In 2020, Uruguay put into law that the Executive Branch should incorporate national climate change adaptation and mitigation objectives into the analysis and design of economic policy and planning of public finances.
This called on the Ministry of Economy and Finance (MEF) to play a role in the design, evaluation, and implementation of public policies on climate change. As part of this process, the MEF worked with the Ministry of Environment and other sectoral ministries to study the macroeconomic impact and cost-effectiveness of measures included in the first Nationally Determined Contribution (NDC) and new measures proposed in the second NDC.
- As part of the development of Uruguay’s second NDC, the MEF developed a DSGE model that would, for the first time, provide information on the economic impacts of climate policies aimed at mitigating greenhouse gas emissions for consideration in the process. Model development, parameterization, and calibration were led by Serafín Frache from the University of Montevideo.

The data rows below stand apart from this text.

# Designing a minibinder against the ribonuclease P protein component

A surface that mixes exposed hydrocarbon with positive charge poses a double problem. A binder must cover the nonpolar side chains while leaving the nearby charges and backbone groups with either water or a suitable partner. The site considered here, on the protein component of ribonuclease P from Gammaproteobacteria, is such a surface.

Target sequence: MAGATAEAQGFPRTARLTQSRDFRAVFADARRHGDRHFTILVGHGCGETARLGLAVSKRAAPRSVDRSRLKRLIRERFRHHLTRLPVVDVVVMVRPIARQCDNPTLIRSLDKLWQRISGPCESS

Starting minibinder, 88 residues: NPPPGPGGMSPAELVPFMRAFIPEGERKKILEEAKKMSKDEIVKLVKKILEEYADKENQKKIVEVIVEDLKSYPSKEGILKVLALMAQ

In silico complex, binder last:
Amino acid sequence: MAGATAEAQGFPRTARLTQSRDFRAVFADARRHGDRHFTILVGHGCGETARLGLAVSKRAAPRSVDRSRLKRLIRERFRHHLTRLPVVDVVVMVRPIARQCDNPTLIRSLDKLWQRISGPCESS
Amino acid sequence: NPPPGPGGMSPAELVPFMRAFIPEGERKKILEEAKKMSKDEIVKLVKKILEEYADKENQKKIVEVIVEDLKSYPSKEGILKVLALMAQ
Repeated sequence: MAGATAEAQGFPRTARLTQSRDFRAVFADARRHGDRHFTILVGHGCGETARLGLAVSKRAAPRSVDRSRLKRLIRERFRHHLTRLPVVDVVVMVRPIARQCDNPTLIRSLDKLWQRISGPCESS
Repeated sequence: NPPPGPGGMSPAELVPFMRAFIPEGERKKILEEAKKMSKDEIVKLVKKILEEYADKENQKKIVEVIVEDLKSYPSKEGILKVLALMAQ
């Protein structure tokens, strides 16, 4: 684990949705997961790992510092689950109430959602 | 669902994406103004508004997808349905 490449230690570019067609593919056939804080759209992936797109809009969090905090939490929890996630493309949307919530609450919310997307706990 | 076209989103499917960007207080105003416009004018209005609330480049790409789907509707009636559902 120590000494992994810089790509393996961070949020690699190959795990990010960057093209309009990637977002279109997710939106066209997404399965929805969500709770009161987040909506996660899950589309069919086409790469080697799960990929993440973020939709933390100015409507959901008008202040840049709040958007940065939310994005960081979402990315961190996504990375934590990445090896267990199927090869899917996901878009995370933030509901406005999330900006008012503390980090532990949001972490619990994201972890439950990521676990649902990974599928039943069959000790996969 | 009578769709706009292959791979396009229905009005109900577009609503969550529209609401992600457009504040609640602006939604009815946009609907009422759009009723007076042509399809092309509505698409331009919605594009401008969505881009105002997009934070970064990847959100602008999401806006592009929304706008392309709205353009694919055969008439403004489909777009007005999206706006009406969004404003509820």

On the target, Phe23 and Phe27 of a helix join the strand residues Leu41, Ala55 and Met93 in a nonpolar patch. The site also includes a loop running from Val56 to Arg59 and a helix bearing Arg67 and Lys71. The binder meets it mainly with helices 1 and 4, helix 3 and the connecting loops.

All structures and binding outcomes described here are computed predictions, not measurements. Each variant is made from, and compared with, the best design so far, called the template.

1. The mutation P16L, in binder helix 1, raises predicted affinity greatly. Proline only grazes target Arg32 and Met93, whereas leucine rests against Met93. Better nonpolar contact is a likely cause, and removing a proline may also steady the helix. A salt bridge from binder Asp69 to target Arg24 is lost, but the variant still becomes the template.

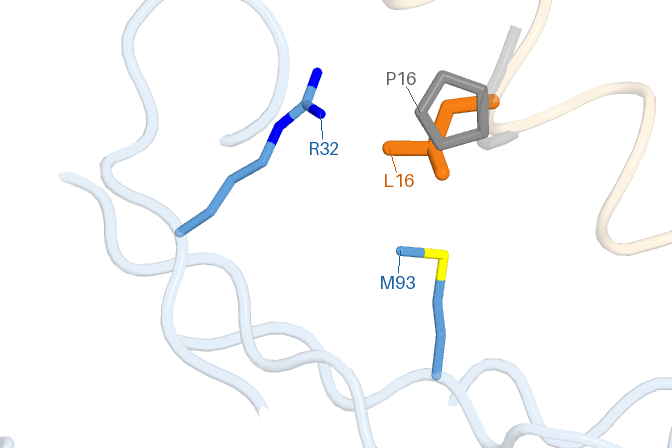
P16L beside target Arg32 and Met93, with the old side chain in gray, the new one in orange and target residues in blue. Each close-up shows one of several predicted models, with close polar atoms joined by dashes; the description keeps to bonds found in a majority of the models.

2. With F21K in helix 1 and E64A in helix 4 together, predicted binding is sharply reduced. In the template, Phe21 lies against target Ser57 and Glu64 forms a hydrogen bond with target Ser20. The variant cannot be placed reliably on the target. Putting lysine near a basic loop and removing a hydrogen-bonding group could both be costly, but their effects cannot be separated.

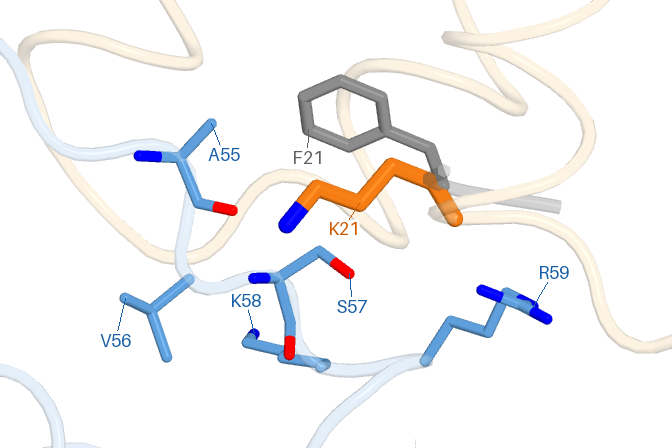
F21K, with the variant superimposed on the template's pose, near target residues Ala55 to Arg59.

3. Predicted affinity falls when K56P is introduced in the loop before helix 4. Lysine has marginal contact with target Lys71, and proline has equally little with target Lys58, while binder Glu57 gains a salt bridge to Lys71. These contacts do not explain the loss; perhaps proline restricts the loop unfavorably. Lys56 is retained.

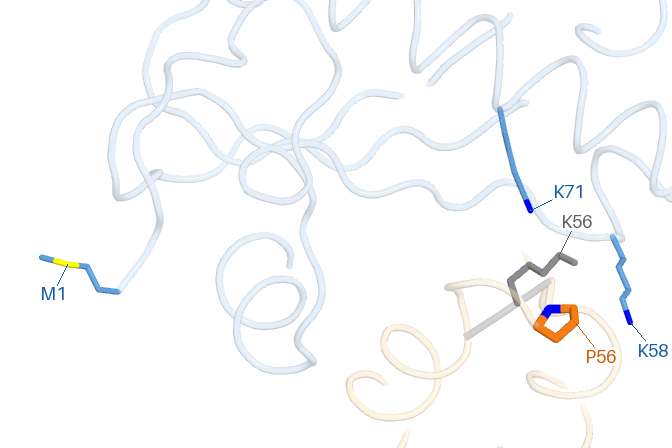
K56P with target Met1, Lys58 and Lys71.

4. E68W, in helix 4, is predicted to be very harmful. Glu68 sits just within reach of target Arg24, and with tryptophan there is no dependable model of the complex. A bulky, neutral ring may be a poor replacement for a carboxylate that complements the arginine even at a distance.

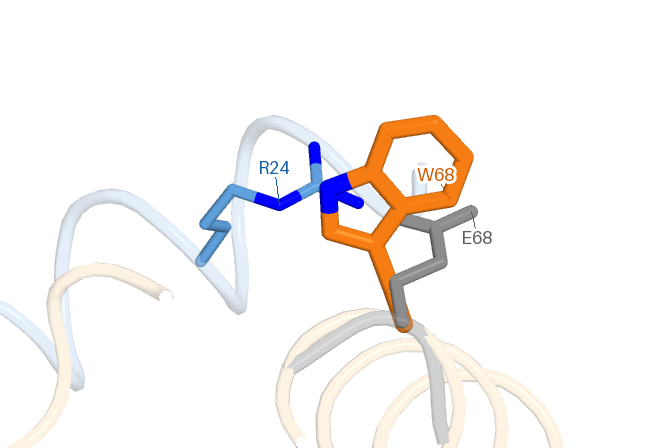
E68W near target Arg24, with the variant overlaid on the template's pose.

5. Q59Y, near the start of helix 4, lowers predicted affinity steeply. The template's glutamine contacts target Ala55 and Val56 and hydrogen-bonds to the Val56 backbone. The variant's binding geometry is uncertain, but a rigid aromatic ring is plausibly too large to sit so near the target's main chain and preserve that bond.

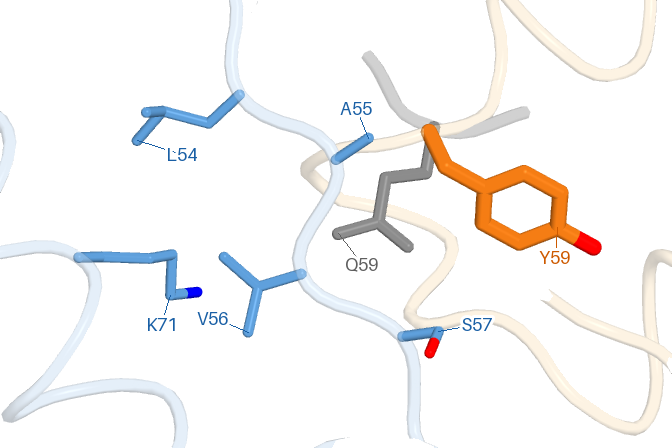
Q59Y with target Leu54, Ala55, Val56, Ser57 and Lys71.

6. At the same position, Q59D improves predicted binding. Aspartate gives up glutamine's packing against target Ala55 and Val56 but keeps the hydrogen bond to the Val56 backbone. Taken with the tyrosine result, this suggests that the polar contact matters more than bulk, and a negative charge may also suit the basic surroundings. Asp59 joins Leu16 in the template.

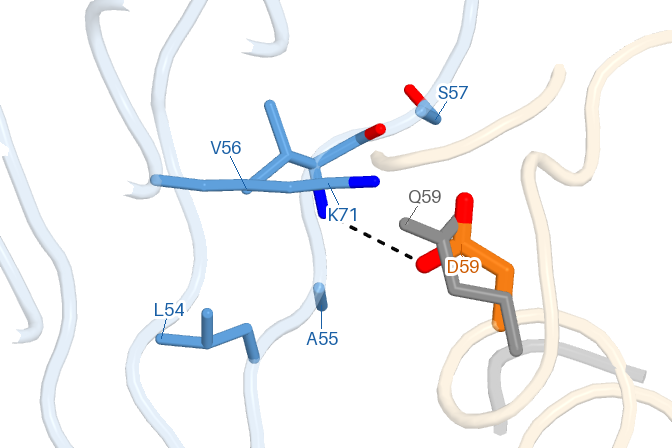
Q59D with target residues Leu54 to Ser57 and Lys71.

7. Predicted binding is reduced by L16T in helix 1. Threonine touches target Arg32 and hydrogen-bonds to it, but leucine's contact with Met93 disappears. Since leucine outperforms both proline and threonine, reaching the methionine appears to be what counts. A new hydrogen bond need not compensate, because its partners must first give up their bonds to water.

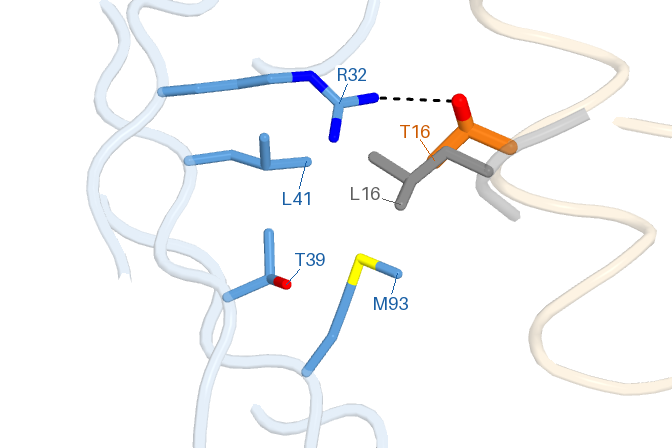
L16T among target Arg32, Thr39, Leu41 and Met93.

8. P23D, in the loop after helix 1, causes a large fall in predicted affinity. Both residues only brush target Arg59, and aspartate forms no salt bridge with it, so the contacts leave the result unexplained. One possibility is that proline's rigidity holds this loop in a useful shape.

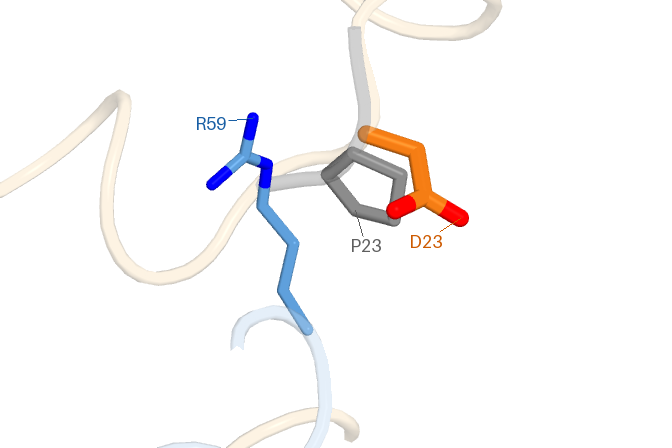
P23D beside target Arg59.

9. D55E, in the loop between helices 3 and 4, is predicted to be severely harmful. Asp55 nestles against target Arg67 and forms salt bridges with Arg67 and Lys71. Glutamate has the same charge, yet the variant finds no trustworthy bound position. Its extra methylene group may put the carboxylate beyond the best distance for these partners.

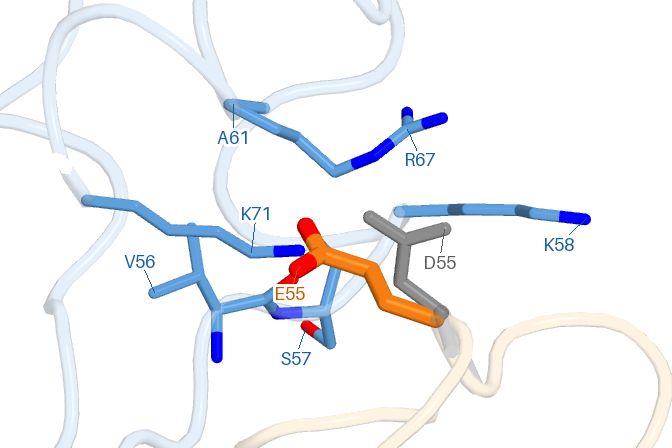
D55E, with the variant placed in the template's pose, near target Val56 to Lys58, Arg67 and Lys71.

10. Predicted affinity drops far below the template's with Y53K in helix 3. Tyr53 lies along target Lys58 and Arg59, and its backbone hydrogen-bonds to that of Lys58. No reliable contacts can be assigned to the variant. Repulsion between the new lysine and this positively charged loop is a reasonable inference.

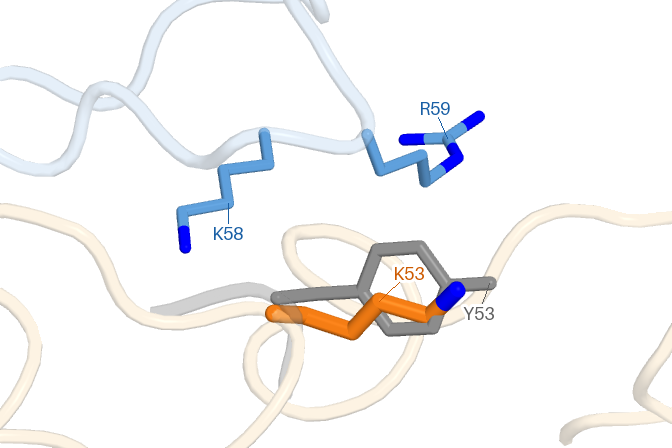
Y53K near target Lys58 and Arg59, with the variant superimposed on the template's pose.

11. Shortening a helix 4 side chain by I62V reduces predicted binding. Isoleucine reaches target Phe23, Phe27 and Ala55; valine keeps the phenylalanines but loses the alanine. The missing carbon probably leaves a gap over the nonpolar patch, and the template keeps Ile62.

- To prepare the data required for the modeling exercise, the MEF worked closely with technical experts from other government ministries as well as experts in Chile that were involved in a similar exercise for Chile’s Long- Term Climate Strategy.
- Initially, the model was used to evaluate 12 mitigation measures presented in the second NDC by modeling baseline, low-investment, and high-investment scenarios for the two most relevant sectors in terms of national emissions: one measure corresponded to the land use, land-use change, and forestry (LULUCF) sector, and eleven to the energy sector.
- While the estimated GDP initially decreases relative to the baseline in both investment scenarios, it increases above the baseline in these scenarios at a later stage. By 2030, the projected GDP is projected to be 0.57% and 0.52% higher than the baseline under the low- and high-investment scenarios, respectively, highlighting the positive economic impact of mitigation measures.
- Coordinated work between the MEF and other ministries also resulted in the development of greenhouse gas abatement cost curves. Challenges such as limited cost quantification and imprecise definitions of policy measures highlighted the need for continuous analysis and for updated studies to refine data. One use case of the resulting data was an MEF-led proposal to move the urban bus subsidy scheme from diesel to electric buses, which was implemented in 2024.
Key conclusions include the following: (1) it is important to apply different economic exercises and tools to compare results; (2) applying macroeconomic models is knowledge-, time-, and resource-intensive and requires collaboration between MoFs, research institutions and multilateral institutions; and (3) given the tight timeframes in policymaking, tools other than macroeconomic models such as marginal abatement cost curves (MACCs) and cost-benefit analysis (CBA) have a role to play.